- _Exercise aim_
For each line below that contains the word "reference", return that line.

- _Information supplied_
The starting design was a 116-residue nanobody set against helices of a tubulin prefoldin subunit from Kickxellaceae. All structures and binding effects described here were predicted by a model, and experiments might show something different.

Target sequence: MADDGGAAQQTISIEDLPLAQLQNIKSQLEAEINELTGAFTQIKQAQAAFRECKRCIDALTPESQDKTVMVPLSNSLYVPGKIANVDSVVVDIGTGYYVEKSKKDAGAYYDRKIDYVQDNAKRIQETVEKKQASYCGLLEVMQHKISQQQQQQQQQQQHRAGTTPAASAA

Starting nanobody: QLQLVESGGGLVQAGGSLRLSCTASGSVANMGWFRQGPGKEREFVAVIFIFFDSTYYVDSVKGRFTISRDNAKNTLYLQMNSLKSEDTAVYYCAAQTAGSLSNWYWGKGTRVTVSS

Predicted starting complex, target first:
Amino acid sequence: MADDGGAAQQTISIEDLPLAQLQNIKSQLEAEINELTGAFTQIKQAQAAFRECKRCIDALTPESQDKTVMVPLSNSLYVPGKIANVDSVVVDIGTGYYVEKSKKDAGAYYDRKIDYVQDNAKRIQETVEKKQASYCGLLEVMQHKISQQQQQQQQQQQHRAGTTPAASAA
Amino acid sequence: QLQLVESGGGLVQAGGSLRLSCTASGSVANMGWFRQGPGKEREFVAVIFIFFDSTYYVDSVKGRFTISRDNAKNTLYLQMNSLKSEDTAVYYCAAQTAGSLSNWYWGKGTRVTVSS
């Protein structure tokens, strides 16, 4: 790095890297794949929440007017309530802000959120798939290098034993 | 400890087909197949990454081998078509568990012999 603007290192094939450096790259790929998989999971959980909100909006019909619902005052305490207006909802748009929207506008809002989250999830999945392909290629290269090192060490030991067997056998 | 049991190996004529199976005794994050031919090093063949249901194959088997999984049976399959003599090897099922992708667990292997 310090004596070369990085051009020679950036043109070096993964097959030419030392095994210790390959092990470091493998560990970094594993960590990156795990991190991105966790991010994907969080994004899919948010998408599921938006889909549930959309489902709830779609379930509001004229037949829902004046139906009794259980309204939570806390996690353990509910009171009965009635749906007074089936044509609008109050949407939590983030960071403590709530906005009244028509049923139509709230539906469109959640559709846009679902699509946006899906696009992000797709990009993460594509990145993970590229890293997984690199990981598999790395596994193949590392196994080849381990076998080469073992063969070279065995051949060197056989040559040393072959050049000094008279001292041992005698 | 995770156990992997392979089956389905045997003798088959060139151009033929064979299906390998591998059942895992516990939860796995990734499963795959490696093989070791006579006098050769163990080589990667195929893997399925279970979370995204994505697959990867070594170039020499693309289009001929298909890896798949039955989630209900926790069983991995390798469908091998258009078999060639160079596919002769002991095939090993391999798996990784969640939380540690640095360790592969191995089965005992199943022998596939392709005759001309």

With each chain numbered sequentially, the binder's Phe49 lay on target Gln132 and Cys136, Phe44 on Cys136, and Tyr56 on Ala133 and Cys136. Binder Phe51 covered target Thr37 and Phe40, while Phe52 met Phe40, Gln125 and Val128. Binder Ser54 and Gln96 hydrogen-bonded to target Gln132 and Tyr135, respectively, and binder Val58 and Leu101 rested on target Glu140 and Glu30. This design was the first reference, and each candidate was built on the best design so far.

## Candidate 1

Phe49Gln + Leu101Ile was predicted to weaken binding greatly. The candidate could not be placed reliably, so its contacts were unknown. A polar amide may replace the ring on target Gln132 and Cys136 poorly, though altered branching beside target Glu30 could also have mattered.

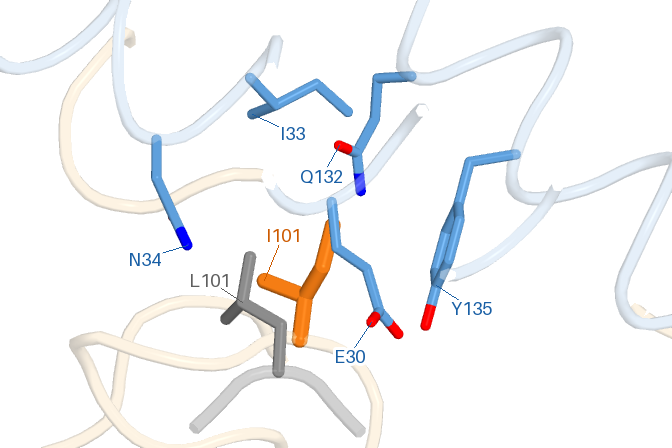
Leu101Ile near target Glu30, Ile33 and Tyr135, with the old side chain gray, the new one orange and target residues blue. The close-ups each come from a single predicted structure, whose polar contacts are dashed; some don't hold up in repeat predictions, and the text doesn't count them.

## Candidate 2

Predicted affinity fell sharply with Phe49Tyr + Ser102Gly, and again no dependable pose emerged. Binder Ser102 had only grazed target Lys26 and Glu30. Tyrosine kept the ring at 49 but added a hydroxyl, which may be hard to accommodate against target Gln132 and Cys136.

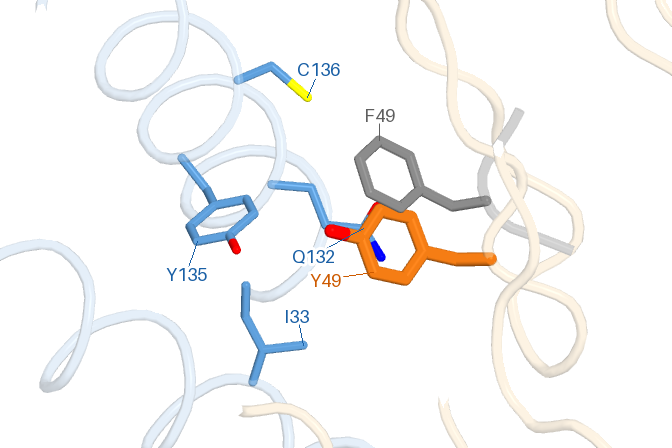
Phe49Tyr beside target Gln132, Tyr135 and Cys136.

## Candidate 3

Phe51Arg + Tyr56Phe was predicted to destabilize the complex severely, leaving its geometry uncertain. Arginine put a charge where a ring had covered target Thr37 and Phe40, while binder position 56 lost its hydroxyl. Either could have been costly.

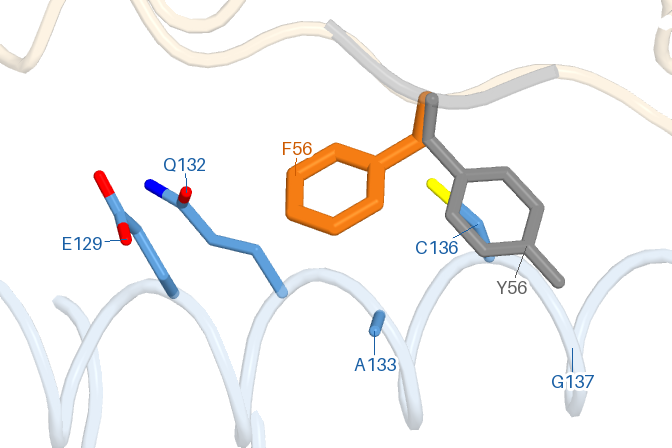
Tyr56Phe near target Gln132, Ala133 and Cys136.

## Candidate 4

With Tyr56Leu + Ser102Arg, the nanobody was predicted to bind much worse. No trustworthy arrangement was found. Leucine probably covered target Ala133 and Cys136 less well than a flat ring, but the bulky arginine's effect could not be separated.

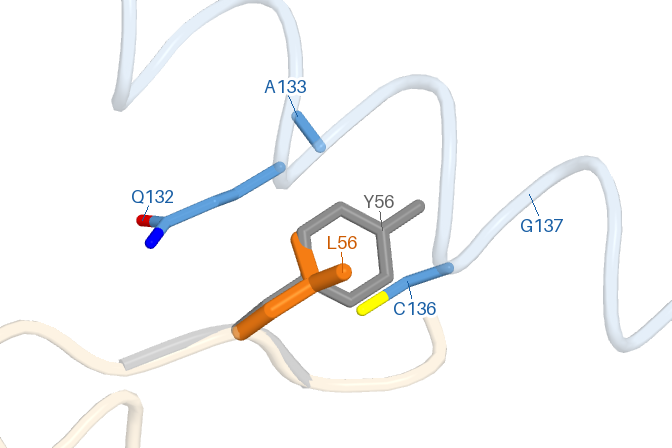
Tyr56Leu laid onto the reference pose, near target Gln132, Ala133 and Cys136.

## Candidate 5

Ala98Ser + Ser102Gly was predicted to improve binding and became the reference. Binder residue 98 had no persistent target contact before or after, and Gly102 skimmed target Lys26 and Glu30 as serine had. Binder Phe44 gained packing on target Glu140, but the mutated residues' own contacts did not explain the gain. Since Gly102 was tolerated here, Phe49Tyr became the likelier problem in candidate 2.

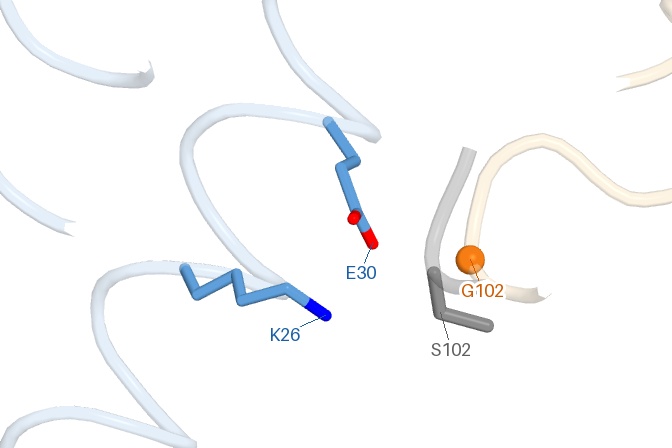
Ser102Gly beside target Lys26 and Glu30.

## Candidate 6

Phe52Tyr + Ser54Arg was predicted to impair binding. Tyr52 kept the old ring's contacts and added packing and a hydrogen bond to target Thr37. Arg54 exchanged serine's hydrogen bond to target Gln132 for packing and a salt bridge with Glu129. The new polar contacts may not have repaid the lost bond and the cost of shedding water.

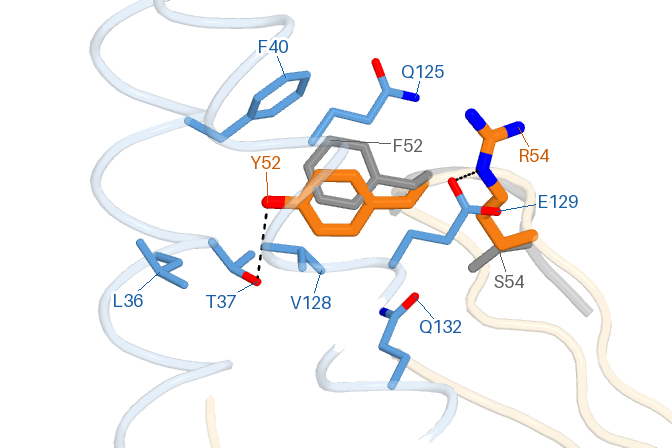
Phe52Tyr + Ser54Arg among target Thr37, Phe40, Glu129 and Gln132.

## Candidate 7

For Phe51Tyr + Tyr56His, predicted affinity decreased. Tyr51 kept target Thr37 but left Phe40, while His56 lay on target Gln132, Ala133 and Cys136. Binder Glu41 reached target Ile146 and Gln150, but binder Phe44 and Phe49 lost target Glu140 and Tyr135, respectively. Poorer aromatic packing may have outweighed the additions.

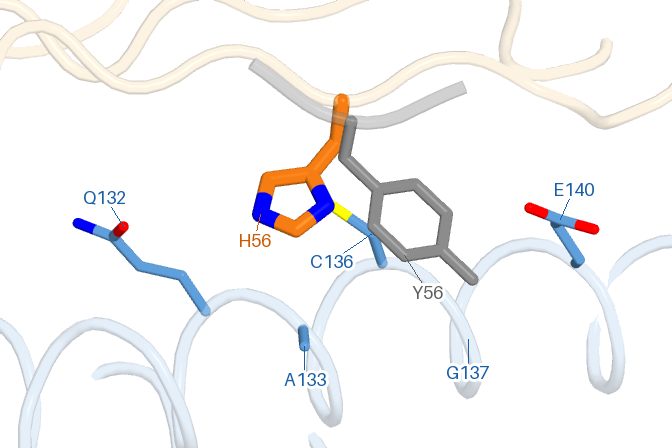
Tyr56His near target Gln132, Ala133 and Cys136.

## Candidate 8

- _Result_
With each chain numbered sequentially, the binder's Phe49 lay on target Gln132 and Cys136, Phe44 on Cys136, and Tyr56 on Ala133 and Cys136. Binder Phe51 covered target Thr37 and Phe40, while Phe52 met Phe40, Gln125 and Val128. Binder Ser54 and Gln96 hydrogen-bonded to target Gln132 and Tyr135, respectively, and binder Val58 and Leu101 rested on target Glu140 and Glu30. This design was the first reference, and each candidate was built on the best design so far.
Tyr56Leu laid onto the reference pose, near target Gln132, Ala133 and Cys136.
Ala98Ser + Ser102Gly was predicted to improve binding and became the reference. Binder residue 98 had no persistent target contact before or after, and Gly102 skimmed target Lys26 and Glu30 as serine had. Binder Phe44 gained packing on target Glu140, but the mutated residues' own contacts did not explain the gain. Since Gly102 was tolerated here, Phe49Tyr became the likelier problem in candidate 2.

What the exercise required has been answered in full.